By Alex Southgate Rating: B+ I am sure this is going to wrinkle a few noses out there, but as a rule I’m not a big fan of very smoky whiskies. I love a good Scotch just like the rest, but the heavy peaty aroma that comes with many expressions is something I find a …
By Alex Southgate
Rating: B+
Lochindaal 2020 Single Malt
(Credit: Berry Bros. & Rudd)
I am sure this is going to wrinkle a few noses out there, but as a rule I’m not a big fan of very smoky whiskies. I love a good Scotch just like the rest, but the heavy peaty aroma that comes with many expressions is something I find a bit off-putting. This being said, I’ve never been someone unwilling to try something new so I went into today’s tasting with an open mind. I have to say, in this case, I was pleasantly surprised.

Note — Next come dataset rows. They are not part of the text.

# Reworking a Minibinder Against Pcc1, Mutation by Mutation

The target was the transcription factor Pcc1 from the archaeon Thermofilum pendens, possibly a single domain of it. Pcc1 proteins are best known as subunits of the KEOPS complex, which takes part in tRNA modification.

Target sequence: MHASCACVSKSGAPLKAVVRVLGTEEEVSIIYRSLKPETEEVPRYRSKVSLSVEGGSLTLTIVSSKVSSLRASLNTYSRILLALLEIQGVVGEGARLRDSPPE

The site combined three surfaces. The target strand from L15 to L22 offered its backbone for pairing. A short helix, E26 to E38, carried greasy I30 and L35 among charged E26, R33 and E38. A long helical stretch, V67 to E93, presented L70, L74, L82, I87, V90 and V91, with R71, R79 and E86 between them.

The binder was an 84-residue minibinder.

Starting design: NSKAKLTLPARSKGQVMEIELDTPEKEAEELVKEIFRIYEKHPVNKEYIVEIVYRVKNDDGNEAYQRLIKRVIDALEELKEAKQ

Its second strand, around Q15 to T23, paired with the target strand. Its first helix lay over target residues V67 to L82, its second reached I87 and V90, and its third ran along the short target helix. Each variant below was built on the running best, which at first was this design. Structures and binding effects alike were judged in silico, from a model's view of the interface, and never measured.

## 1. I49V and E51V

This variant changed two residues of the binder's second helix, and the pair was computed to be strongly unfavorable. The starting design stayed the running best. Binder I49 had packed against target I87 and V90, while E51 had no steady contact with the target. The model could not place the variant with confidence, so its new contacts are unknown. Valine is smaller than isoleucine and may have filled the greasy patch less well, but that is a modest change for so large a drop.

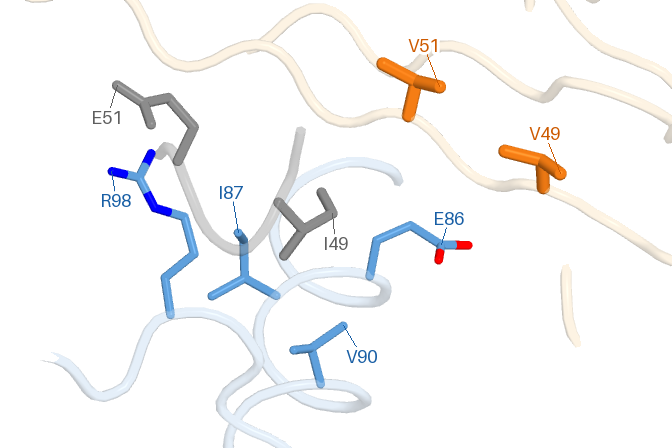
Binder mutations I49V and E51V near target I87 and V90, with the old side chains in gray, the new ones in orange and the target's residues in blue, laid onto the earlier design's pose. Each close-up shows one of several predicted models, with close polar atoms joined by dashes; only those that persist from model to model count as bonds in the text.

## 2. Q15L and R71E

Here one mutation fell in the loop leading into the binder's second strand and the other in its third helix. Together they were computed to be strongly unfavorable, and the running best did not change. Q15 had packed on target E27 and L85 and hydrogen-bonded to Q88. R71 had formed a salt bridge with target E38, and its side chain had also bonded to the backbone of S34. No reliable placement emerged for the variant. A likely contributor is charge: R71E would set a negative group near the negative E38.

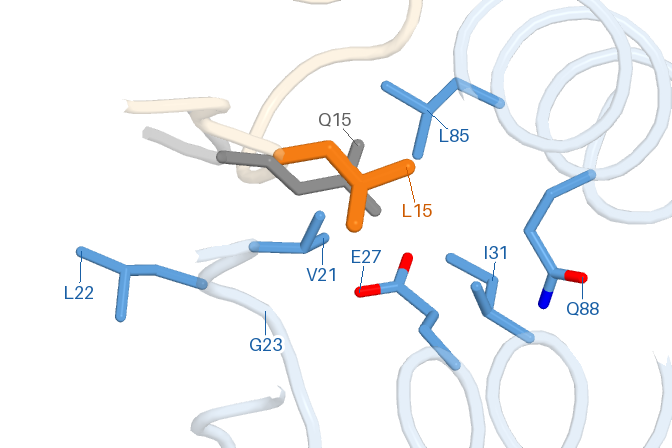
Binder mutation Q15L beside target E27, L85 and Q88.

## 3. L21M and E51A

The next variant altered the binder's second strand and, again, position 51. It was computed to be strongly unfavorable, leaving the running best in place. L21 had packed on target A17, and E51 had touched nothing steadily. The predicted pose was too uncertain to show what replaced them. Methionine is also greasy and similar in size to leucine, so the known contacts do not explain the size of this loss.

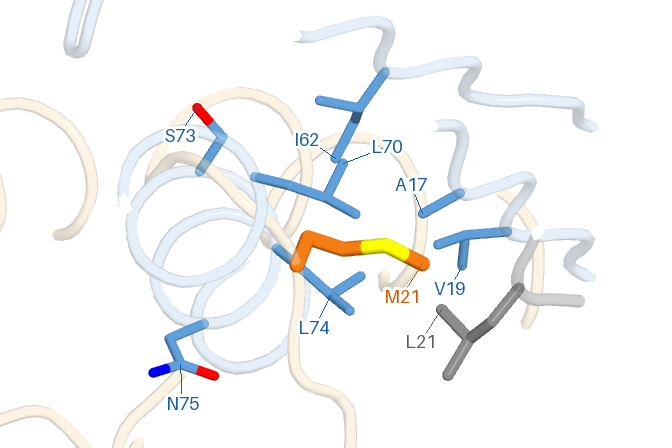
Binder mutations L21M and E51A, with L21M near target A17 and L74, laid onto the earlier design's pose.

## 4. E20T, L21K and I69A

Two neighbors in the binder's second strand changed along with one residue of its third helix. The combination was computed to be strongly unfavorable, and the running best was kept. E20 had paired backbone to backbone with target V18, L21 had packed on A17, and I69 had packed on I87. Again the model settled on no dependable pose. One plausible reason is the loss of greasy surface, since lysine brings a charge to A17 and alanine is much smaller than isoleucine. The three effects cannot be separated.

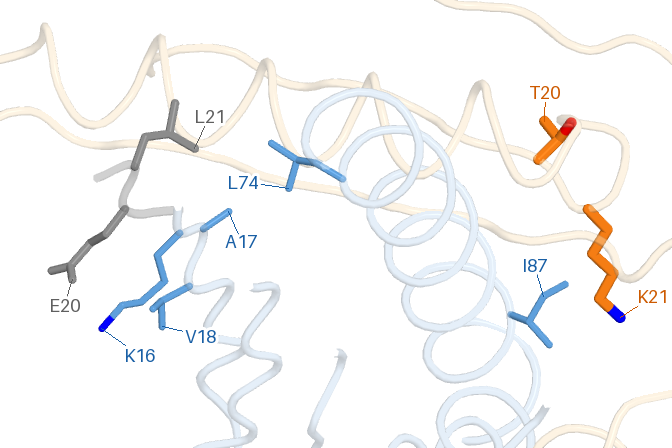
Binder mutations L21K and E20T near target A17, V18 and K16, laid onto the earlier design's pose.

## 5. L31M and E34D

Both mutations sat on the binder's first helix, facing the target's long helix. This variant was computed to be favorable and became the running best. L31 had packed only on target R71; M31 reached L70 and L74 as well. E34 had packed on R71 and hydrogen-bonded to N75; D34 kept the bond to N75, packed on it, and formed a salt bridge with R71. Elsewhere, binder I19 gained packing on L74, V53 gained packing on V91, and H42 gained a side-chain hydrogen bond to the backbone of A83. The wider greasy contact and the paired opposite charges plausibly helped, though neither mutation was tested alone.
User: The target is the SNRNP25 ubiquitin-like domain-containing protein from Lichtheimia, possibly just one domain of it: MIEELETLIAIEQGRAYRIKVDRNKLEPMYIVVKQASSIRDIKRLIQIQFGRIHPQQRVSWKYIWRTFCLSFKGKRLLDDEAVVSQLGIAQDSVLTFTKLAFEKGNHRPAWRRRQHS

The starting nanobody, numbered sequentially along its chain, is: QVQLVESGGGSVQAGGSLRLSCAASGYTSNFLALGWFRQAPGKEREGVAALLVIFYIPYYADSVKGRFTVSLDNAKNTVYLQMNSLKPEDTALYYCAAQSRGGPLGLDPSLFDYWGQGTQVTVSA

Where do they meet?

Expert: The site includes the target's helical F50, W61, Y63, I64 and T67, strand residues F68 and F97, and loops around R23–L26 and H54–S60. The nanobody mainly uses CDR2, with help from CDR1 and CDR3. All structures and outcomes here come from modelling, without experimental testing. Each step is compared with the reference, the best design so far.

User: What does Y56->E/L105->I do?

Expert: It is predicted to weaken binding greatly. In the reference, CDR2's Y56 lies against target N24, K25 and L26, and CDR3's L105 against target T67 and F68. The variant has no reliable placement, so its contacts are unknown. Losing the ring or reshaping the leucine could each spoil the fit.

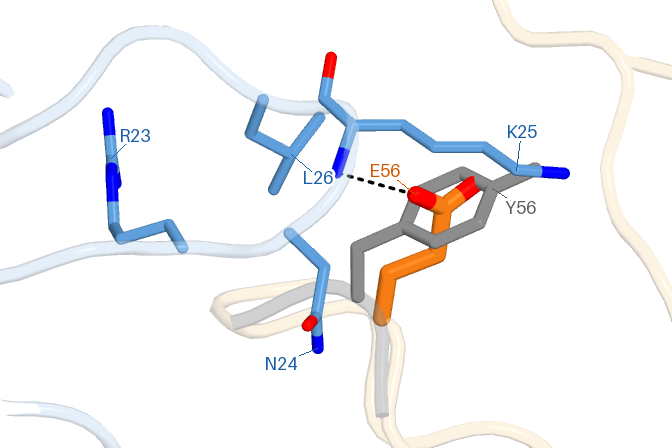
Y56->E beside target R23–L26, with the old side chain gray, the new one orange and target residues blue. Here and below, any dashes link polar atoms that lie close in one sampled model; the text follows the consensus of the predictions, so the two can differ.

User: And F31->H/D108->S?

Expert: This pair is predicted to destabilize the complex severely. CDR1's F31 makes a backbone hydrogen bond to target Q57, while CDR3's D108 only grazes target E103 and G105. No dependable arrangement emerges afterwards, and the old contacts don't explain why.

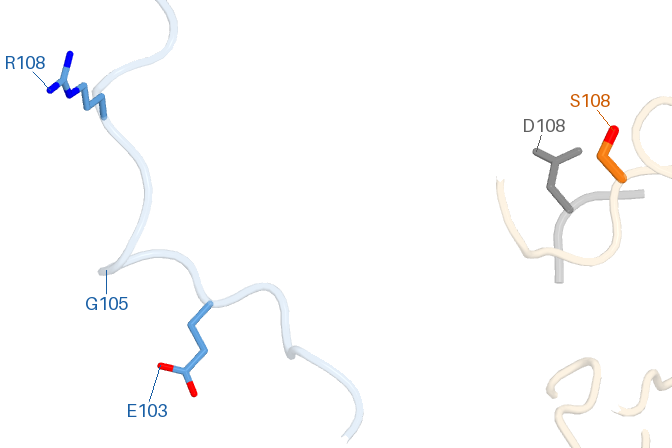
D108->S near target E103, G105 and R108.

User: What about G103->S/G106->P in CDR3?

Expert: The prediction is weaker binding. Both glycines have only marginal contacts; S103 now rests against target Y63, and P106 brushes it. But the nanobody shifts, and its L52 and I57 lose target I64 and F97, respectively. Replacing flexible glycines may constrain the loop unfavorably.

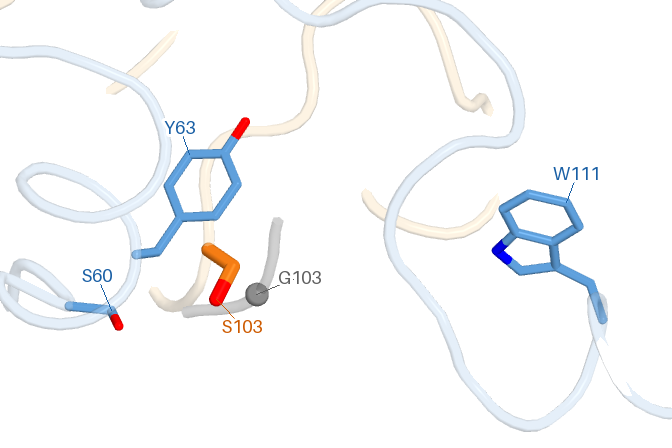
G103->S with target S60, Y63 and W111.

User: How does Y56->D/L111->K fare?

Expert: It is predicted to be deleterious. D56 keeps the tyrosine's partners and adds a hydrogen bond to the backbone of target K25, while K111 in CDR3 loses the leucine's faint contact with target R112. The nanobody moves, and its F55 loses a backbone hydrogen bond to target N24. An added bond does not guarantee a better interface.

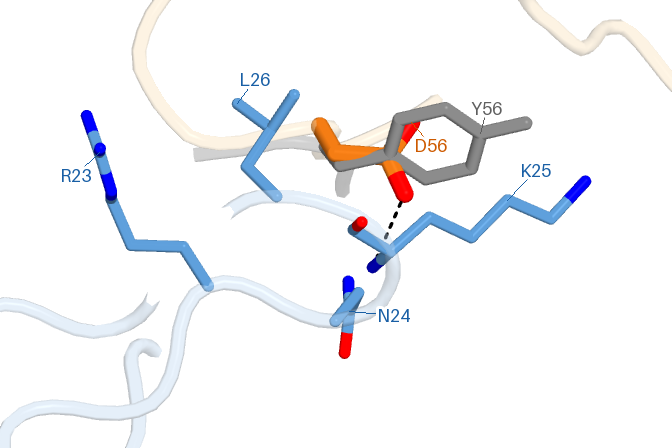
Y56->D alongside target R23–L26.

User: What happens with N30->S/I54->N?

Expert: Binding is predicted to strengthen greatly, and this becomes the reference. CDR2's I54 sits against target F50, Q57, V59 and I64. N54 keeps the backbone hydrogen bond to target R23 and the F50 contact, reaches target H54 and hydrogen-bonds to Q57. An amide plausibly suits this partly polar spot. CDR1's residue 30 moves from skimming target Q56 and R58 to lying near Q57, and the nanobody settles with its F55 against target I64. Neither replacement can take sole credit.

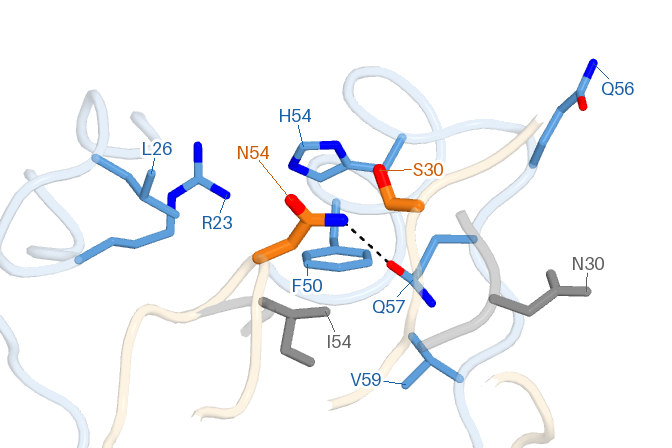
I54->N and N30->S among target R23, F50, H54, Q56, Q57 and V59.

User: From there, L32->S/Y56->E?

To give you a bit of background on today’s tipple, Lochindaal was a distillery located in Port Charlotte, on Islay. It is now defunct, and usually when you see a whisky bearing the Lochindaal name, it is a Bruichladdich being done as a negociant‘s bottling. Lochindaal 2010 is from Berry Brothers & Rudd. This expression is a heavily peated Scottish malt that was aged in a first-fill bourbon barrel. As you will come to see shortly, this is a whiskey that doesn’t mess around when it comes to scent or flavor. It’s a small run of 238 bottles and comes in at a cask strength of 59.8%.
The Scotch
Lochindall 2010 is a lighter whisky that’s easy on the pour, only leaving faint legs. It’s a soft amber hue in the glass and very inviting to the eye. The aromas hit you from the bottle and the scent only becomes stronger on the pour.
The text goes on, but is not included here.